Ali Ebadian[a] and Ali Jabbari[b]
An amalgamation of Orlicz spaces
Pages: 433-445
Received: 17 July 2023
Accepted in revised form: 12 December 2023
Mathematics Subject Classification: 46B25, 43A15.
Keywords: Amalgams of Banach space, locally compact group, Orlicz space, Orlicz sequence space.
Authors address:
[a],[b]: Department of Mathematics, Urmia University, Urmia, Iran
Abstract: Let \((\Phi,\Psi)\) be a complementary pair of \(N\)-functions and \((\Theta,\Upsilon)\) be a complementary pair of \(M\)-functions. Let \(L^\Phi\) and \(\ell^\Theta\) the be Orlicz and Orlicz sequence spaces on a measure space. We define an Orlicz space on \(L^\Phi\) such that it exhibits \(\ell^\Theta\) behavior at infinity, and we refer to it as amalgams of \(L^\Phi\) and \(\ell^\Theta\), denoted by \((L^\Phi,\ell^\Theta)\).
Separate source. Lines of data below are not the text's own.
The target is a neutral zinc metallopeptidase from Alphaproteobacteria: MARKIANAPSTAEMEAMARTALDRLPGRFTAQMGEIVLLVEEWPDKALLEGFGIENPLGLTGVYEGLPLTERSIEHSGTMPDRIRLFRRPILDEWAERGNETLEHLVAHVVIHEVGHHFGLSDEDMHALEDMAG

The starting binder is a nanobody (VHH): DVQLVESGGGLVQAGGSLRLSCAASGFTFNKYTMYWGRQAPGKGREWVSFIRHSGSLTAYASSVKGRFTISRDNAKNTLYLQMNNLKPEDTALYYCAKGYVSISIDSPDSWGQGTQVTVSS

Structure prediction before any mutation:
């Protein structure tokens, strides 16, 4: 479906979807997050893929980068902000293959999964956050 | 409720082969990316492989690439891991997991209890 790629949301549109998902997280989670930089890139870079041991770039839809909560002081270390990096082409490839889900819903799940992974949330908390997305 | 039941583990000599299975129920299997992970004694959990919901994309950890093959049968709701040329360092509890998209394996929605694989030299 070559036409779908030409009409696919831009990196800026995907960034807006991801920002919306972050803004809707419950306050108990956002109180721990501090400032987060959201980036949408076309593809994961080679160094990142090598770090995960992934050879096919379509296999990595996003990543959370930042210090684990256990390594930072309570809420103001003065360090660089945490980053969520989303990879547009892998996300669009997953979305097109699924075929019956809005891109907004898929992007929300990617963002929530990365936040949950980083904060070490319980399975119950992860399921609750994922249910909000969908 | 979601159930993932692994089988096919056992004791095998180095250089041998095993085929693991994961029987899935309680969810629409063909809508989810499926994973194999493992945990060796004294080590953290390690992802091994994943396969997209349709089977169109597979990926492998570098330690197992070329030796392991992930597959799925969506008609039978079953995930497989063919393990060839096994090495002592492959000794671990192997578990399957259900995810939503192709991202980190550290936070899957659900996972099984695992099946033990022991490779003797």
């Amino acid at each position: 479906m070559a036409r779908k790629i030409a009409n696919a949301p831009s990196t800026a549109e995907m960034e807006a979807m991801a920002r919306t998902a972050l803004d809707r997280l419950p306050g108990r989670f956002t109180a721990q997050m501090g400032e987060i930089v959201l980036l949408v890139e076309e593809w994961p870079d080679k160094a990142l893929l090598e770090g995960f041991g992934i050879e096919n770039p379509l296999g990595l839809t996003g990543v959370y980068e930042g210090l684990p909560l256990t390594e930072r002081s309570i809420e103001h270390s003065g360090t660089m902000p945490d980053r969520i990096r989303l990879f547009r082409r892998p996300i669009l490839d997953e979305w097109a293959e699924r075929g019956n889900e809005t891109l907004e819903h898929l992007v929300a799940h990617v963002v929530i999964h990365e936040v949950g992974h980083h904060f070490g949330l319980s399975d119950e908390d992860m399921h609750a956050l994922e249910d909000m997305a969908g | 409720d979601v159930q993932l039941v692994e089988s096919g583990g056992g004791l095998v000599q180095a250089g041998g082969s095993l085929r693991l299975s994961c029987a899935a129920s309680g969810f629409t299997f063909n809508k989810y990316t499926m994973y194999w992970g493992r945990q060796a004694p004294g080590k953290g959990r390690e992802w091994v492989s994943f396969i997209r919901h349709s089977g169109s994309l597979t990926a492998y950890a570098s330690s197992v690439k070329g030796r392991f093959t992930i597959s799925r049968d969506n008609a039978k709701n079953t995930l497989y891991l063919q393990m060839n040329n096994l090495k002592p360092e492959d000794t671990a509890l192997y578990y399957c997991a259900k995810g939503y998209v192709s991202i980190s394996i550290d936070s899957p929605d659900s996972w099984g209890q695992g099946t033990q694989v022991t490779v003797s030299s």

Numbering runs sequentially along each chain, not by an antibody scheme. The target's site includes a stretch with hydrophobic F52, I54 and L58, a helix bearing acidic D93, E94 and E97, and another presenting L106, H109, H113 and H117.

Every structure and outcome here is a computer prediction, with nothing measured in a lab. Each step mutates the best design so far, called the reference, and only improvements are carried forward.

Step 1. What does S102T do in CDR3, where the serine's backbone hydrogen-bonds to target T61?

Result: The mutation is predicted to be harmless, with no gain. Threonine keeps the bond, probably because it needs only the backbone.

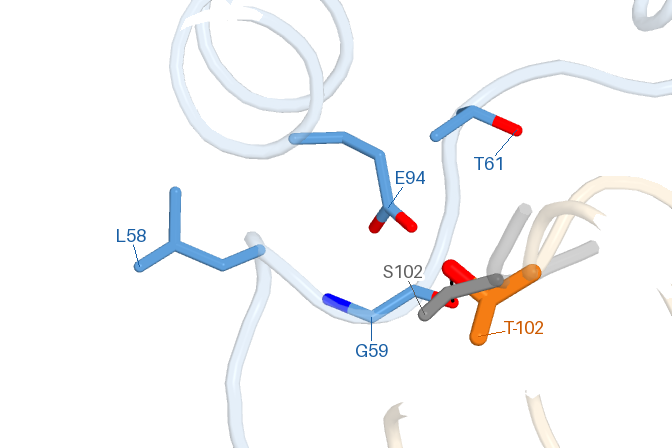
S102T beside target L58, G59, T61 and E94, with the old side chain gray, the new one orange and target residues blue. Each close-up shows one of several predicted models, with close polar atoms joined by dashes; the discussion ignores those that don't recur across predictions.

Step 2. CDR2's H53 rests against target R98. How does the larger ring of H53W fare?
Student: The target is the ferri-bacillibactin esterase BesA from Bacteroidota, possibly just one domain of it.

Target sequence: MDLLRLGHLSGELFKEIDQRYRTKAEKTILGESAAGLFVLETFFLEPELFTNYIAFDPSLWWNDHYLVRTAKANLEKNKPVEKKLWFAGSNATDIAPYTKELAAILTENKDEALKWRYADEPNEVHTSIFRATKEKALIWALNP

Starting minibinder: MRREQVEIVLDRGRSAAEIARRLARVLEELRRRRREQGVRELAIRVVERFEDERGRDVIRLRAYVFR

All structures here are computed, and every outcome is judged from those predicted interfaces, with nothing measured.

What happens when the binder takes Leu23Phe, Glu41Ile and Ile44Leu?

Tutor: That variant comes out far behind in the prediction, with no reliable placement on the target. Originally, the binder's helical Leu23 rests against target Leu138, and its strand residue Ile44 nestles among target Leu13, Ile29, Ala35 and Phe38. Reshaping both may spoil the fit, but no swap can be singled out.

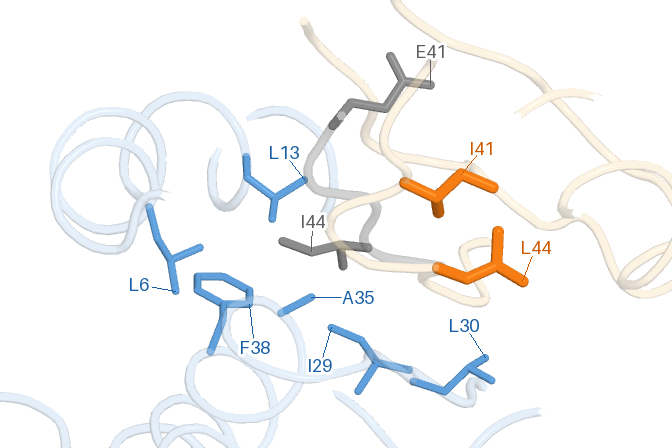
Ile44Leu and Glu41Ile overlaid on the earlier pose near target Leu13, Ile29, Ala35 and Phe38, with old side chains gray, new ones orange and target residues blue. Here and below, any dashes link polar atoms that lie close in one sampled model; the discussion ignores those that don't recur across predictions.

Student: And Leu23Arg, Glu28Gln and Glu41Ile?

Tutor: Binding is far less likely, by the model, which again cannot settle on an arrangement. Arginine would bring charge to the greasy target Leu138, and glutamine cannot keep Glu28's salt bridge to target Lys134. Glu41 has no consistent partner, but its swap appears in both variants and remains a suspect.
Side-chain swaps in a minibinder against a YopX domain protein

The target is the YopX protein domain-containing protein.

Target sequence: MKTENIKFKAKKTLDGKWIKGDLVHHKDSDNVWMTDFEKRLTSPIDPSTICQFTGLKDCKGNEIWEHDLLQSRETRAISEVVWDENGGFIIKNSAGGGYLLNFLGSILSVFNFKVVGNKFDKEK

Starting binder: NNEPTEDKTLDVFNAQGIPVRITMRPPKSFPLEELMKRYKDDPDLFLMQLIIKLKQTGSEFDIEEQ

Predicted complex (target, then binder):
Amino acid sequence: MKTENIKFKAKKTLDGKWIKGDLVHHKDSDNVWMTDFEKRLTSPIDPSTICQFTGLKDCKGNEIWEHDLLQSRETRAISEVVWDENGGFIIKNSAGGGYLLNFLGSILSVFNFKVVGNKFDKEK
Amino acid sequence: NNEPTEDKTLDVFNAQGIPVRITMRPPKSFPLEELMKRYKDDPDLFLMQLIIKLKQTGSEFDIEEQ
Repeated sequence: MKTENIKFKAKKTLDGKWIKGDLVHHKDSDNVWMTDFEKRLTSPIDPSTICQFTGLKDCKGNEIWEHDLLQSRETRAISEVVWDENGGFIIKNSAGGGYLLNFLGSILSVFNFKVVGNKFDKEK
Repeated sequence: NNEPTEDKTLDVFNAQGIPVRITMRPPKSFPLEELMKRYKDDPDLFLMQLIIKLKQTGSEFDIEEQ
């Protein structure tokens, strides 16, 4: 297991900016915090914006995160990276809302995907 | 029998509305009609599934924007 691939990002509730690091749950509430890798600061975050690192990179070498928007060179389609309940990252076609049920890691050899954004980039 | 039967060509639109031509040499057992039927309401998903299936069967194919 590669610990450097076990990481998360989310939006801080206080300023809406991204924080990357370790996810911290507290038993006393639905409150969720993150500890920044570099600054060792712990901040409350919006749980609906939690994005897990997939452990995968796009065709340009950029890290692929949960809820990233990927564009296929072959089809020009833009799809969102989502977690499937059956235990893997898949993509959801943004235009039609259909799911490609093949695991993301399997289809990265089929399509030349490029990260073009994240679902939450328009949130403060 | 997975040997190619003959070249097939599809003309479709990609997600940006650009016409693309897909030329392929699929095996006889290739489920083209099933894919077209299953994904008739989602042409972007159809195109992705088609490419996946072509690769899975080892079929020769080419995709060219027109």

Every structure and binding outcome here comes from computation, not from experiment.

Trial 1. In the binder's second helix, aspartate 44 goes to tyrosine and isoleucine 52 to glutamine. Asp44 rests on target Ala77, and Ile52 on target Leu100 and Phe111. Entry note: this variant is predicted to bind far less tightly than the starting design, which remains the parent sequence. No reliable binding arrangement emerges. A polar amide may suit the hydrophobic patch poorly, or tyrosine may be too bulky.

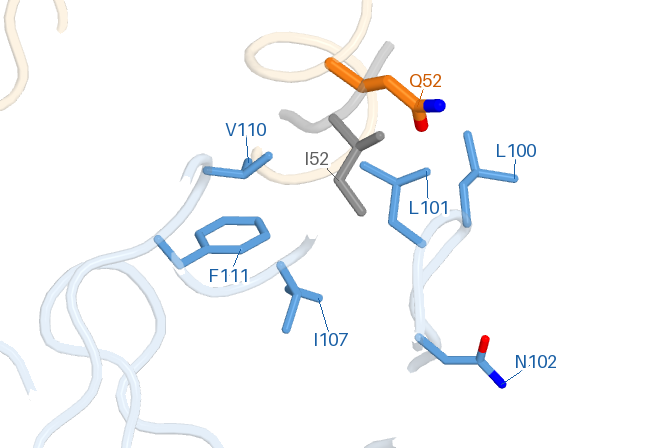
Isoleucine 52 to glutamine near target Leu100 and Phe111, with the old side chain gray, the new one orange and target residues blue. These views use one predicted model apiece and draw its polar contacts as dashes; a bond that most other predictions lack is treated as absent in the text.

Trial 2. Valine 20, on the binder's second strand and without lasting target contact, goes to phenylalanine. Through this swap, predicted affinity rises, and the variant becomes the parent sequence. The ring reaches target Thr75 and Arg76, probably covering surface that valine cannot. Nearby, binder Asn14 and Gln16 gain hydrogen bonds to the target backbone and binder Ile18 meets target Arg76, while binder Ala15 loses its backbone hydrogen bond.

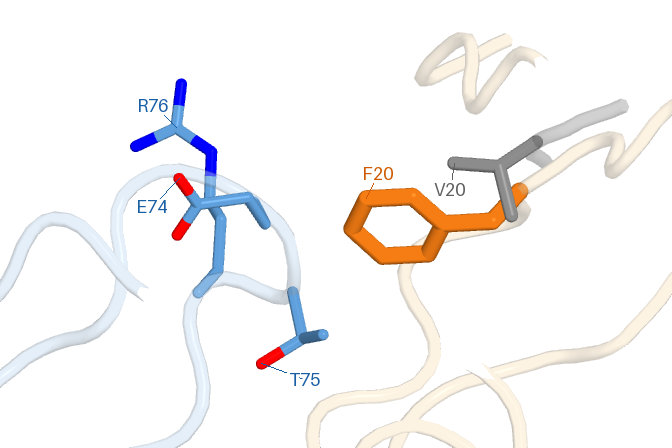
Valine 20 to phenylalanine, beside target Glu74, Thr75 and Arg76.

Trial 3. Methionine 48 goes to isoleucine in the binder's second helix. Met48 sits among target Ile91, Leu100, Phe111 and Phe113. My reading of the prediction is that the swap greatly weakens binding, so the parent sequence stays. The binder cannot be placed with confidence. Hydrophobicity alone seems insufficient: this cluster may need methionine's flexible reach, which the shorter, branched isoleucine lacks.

We establish that \((L^\Phi,\ell^\Theta)\) is a Banach space, and under certain conditions, we demonstrate that its dual space is \((L^\Psi,\ell^\Upsilon)\). For a locally compact group \(G\) with the Haar measure \(\mu\), we define \((L^\Phi(G),\ell^\Theta(G))\), and we prove that if \(G\) is abelian, \(\Phi\in\Delta_2\), and \((L^\Phi(G),\ell^\Theta(G))\) forms a Banach algebra with the convolution product, then \(G\) must be compact.